FRANKFURT/ISTANBUL (Reuters) - Turkey’s Teklas Kaucuk, which supplies parts to carmakers such as General Motors and BMW, has put itself up for sale in a deal that could value the company at as much as 700 million euros ($782.9 million), two people familiar with the matter said.
The family-owned company - which makes rubber hoses and metal tubes mainly for use in air conditioning, brakes and electric vehicles - is being advised by JP Morgan on the sale.
Teklas, which also supplies parts to Daimler, FCA, Toyota and Volkswagen, was not immediately available for comment. JP Morgan declined to comment.
Teklas tried to sell itself in 2015 but the plan stalled after a diesel emissions scandal at Volkswagen prompted investors to assess the impact of the scandal on Teklas’s sales. The cars sector has seen high-profile deals in recent months including KKR’s acquisition of Magneti Marelli and ZF Friedrichhafen’s purchase of Wabco for over $7 billion.
But there has been less interest in companies producing technology tied to conventional combustion engines, which are under pressure as the industry shifts towards electric vehicles.
The auction for Teklas is expected to kick off soon with potential suitors such as Cooper Standard and Bain Capital being targeted, the sources said.

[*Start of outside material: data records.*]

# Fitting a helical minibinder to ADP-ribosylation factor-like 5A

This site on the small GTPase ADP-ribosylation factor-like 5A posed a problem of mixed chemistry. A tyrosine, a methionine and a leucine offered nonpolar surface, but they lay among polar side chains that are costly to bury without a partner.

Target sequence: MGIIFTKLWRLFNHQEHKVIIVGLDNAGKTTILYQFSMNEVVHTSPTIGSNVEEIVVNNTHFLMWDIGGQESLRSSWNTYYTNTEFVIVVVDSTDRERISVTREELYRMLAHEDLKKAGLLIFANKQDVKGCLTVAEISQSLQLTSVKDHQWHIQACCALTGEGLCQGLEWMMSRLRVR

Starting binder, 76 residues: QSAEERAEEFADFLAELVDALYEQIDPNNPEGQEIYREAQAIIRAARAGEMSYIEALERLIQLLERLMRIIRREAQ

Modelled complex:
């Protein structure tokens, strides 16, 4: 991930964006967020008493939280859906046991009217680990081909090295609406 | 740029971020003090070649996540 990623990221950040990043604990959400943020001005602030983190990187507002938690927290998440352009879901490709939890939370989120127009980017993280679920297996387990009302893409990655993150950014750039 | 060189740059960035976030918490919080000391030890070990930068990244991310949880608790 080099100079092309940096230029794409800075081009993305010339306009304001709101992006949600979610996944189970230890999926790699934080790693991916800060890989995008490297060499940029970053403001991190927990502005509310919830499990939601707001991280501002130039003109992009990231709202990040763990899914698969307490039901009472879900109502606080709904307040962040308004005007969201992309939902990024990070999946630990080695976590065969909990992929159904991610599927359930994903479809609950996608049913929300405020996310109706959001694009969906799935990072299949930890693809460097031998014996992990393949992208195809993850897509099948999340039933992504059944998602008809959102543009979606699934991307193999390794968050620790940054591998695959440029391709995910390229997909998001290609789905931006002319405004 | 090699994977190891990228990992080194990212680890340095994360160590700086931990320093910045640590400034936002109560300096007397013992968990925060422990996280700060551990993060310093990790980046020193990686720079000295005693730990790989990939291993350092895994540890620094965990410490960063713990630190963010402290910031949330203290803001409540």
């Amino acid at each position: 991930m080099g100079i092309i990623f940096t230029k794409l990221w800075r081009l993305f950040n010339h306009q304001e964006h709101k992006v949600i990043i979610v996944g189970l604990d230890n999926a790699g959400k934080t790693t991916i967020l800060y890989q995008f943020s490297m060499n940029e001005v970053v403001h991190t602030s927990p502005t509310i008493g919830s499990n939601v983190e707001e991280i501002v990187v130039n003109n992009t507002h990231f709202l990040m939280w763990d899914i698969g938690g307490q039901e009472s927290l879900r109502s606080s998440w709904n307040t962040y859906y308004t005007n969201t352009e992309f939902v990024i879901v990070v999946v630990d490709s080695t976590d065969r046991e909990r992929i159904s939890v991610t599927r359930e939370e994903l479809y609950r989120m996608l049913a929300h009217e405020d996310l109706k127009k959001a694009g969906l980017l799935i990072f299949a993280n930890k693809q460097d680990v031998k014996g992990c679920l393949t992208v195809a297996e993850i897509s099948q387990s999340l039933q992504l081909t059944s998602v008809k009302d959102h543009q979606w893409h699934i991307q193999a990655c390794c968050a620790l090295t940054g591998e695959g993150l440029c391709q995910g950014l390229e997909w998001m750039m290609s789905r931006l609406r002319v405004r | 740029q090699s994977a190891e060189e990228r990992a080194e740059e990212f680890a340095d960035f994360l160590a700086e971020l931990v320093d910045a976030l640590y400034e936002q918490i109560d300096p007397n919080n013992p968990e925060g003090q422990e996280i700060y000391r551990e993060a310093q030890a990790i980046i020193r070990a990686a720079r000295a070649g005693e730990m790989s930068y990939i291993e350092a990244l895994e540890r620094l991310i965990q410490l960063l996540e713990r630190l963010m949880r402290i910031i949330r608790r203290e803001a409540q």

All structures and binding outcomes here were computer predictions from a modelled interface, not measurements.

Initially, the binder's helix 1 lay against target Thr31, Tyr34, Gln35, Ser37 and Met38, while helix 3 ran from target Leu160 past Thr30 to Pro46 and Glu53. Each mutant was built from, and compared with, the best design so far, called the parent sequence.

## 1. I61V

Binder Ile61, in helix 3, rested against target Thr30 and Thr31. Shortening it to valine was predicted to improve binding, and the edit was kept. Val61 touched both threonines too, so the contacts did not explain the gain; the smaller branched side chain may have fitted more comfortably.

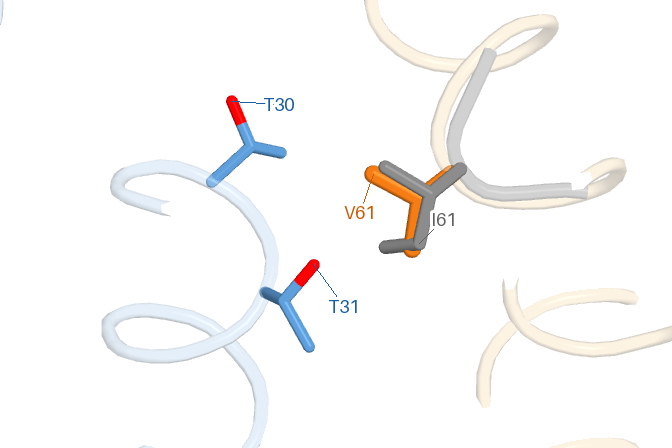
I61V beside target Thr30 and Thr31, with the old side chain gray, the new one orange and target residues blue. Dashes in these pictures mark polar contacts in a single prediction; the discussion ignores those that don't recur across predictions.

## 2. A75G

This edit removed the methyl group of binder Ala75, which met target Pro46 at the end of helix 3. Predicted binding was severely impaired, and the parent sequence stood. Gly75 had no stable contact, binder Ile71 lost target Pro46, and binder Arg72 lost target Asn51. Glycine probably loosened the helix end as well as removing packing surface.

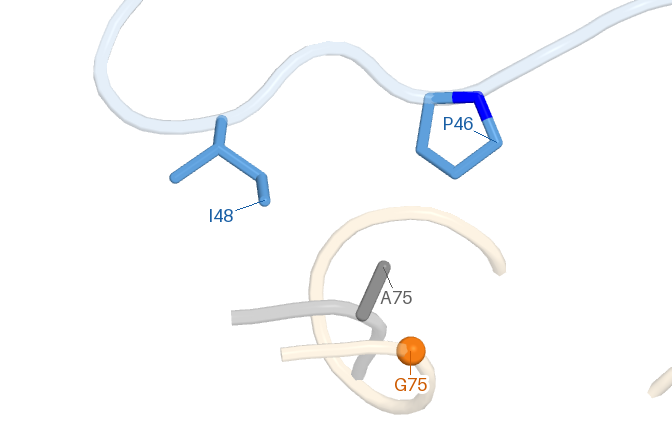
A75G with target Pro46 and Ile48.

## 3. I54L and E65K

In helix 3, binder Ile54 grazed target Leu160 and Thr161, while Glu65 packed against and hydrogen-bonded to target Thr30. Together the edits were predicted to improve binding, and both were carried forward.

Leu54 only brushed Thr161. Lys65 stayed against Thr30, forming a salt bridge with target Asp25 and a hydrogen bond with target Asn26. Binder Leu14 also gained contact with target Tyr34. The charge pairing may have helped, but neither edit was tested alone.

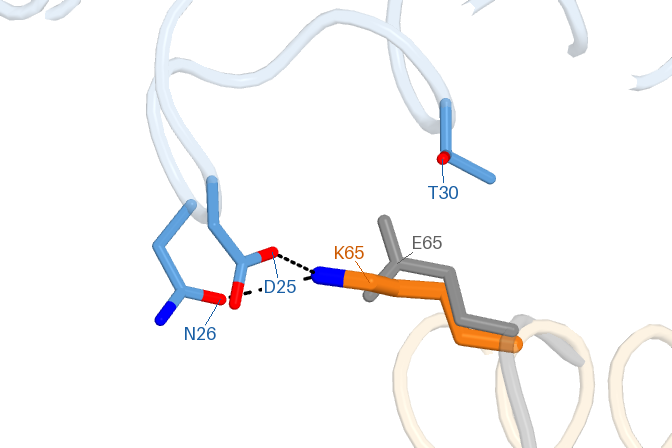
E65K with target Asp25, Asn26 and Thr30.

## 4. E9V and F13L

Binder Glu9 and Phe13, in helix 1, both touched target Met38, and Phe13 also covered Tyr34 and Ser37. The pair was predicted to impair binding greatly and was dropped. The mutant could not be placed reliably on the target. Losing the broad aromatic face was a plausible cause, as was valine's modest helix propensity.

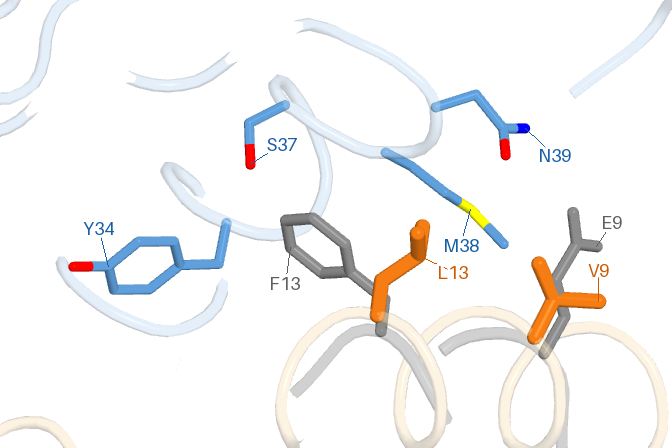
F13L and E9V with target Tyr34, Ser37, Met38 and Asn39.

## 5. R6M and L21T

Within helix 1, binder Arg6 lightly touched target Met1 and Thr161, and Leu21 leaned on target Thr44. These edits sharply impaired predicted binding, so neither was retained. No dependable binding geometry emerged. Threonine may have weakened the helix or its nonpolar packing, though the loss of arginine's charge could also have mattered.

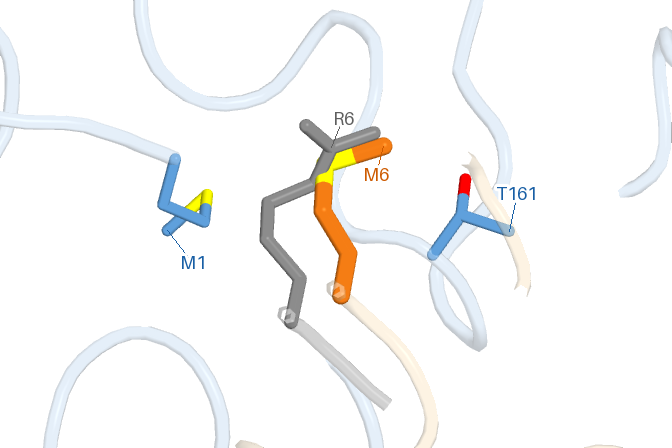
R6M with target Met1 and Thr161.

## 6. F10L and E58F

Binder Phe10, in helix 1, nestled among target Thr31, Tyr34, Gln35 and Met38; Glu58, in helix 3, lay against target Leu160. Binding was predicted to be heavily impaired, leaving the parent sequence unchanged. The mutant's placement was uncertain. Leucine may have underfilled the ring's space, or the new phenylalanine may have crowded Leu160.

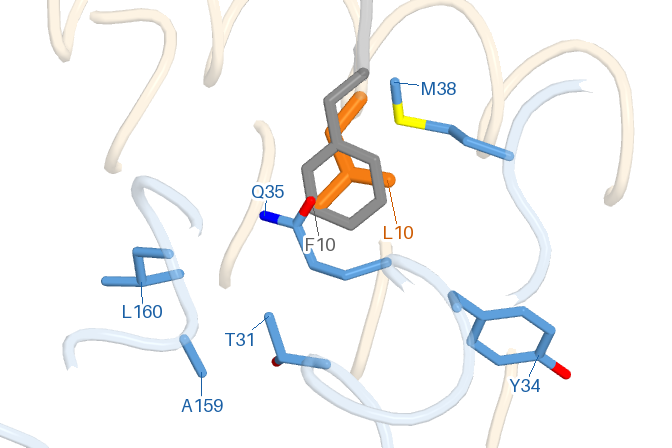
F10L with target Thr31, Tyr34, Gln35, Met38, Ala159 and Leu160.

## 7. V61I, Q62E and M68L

Teklas is expected to be valued at seven to eight times its annual earnings before interest, tax, depreciation and amortization of about 80-90 million euros, suggesting it could fetch between 600-700 million euros, the sources said. Founded in 1970s, Teklas Kaucuk is based in the western Turkish province of Kocaeli. It employs more than 4,800 people at sites in Europe, Mexico and China.